WESTAF MINING a vu la plupart de ces documents dont l’un d’eux mentionne clairement que sur un paiement de 4 millions USD dont 2 millions USD revenait à la société Matinda and Co Limited, que « le reste de la somme (soit 2 millions USD) sera répartie entre les personnes de bonne volonté qui auraient contribué à la facilitation de l’octroi desdits blocs (ndlr : 1 et 2) »…

Selon un spécialiste du droit américain, tout porte à croire que Mamadie Touré a choisi de coopérer avec la justice américaine pour éviter la prison, face aux preuves accablantes qui lui ont été présentées.

Devant l’amas d’éléments tangibles récoltés, le FBI va pousser le dossier. Il procède à des écoutes, et réunit aussi des vidéos. Quelques uns de ses éléments vont d’ailleurs se rendre à Conakry pour interroger systématiquement la plupart des protagonistes du dossier BSGR, en commençant par les fonctionnaires clés du ministère des Mines.

L’opération d’audition des témoins va être complètement bouclée aux alentours de l’année 2018 et c’est sur la base de toutes ces preuves que le CIRDI a sonné le glas des ambitions de la compagnie israélienne en République de Guinée.

Comme l’a indiqué à une de nos sources, l’un des avocats de DLA Piper, l’histoire de BSGR, un vrai succès à l’actif de l’ex-président Condé, Nava Touré et de quelques- uns de leurs collaborateurs au sein du CRTCM et du ministère des Mines (notre source cite Ibrahima Kalil Kaba, alors directeur de cabinet de Condé, Abdoulaye Magassouba, ex-ministre des Mines, etc), permet tout de même de tirer une leçon dans le cadre de la lutte contre la corruption.
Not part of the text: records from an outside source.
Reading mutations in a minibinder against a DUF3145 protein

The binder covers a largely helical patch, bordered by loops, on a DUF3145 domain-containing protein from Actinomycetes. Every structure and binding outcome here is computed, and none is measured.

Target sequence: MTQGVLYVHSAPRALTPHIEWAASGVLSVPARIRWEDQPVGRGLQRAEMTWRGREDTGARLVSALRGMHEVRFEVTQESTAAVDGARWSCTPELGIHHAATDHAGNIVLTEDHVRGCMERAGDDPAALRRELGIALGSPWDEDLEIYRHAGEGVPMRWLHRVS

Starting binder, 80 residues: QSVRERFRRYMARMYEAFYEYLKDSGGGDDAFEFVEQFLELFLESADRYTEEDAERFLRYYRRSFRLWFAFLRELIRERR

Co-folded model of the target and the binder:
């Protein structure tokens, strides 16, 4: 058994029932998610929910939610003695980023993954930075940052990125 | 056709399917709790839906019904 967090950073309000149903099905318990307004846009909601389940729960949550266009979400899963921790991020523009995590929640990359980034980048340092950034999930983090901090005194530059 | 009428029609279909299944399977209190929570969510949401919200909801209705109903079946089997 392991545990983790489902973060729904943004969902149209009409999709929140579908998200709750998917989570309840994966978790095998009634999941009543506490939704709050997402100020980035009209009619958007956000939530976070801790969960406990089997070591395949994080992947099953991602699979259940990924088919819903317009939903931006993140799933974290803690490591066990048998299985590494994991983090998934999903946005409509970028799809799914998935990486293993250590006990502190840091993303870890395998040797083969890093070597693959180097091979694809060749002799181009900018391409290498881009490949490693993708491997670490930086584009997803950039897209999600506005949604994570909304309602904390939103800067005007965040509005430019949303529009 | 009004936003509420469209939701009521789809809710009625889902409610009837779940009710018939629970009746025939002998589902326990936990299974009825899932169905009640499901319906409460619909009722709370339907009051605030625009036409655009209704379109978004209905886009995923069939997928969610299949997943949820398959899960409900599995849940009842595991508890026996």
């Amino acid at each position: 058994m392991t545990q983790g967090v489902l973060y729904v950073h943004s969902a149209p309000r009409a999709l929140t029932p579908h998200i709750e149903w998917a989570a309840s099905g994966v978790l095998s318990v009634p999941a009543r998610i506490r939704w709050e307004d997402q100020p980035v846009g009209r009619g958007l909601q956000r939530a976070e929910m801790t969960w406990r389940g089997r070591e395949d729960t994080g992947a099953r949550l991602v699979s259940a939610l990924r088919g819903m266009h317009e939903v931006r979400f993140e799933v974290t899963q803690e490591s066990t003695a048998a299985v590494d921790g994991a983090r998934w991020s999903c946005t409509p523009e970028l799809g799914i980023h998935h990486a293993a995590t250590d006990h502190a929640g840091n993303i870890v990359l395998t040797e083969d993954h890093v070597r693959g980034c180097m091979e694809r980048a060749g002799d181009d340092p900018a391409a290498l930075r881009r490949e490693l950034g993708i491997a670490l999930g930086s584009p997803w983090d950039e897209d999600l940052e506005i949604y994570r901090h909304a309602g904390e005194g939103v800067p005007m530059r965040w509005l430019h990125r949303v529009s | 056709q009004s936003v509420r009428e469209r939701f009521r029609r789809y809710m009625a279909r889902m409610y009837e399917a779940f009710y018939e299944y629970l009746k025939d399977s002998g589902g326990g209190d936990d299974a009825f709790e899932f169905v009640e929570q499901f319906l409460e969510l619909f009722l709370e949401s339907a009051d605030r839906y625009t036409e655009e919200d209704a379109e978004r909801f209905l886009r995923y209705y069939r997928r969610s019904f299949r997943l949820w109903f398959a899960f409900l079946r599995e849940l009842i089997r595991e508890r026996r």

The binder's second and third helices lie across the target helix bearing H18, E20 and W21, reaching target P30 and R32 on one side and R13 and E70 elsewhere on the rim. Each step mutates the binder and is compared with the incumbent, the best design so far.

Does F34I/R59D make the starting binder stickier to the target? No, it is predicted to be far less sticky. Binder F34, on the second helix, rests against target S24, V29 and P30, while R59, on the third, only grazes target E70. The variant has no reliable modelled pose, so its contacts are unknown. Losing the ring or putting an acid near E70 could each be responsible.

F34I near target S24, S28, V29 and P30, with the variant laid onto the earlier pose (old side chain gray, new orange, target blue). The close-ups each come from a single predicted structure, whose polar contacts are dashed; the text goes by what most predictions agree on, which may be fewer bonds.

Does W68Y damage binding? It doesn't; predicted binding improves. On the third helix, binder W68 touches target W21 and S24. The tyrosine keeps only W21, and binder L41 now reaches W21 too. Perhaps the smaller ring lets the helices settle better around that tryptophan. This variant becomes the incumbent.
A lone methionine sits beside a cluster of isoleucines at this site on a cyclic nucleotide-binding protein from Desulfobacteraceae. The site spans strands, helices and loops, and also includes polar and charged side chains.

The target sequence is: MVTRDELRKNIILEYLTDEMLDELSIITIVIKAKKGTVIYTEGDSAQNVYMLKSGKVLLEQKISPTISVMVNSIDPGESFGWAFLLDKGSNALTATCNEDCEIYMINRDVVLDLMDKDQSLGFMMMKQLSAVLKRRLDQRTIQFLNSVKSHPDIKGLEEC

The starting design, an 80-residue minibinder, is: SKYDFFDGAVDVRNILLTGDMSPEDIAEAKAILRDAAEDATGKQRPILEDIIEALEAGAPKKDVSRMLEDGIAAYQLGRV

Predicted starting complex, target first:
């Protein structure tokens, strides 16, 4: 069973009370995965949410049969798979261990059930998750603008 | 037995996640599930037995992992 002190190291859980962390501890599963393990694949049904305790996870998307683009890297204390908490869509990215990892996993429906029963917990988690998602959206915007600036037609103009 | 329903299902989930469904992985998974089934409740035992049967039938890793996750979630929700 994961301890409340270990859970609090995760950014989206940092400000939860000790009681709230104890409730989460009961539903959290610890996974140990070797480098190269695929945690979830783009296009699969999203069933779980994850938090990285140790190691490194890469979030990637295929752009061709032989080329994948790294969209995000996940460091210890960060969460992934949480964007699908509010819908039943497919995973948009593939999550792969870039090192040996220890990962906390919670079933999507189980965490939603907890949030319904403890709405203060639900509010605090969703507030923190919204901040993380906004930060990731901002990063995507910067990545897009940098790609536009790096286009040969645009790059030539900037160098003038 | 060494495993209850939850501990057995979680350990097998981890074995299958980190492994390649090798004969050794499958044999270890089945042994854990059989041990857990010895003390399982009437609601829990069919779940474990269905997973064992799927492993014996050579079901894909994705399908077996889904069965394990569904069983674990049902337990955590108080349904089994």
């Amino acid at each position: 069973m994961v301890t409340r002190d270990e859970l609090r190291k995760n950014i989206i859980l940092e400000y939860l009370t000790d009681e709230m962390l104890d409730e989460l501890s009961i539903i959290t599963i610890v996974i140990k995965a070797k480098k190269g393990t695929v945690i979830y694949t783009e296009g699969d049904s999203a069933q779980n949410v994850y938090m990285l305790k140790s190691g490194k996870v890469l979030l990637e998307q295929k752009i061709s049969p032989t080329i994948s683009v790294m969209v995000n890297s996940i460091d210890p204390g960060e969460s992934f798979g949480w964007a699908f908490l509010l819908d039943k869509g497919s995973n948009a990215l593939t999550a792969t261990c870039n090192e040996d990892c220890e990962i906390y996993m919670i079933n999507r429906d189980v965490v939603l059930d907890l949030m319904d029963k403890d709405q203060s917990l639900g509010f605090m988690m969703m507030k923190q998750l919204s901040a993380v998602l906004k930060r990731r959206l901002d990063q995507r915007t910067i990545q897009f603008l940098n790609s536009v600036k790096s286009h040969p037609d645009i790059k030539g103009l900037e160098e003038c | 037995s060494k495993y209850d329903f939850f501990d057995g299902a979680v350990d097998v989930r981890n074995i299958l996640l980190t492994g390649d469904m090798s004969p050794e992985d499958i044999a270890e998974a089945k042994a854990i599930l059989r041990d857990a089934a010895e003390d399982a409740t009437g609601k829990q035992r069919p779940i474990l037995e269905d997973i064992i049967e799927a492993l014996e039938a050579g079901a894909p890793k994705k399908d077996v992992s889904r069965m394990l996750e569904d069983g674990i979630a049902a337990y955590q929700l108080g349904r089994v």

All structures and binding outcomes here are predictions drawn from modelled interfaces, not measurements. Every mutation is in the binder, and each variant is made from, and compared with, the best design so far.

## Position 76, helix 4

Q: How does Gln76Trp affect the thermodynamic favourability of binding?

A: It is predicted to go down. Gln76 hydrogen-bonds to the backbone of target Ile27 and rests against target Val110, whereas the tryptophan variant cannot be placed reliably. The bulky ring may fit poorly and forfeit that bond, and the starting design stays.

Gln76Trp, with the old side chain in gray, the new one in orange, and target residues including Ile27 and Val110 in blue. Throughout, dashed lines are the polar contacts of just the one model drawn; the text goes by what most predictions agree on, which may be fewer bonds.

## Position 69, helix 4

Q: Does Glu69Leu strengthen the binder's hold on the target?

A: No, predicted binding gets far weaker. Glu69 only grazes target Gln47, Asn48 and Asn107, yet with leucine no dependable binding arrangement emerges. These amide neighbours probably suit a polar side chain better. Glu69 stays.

« Elle révèle non seulement comment il est difficile de trouver des preuves de corruption, mais en plus elle permet de démontrer comment des éléments concrets patiemment réunis ne permettent aucune injustice. Il faut toujours prendre le temps d’enquêter et de réunir les preuves pour éviter de bâcler une telle opération », affirme notre source.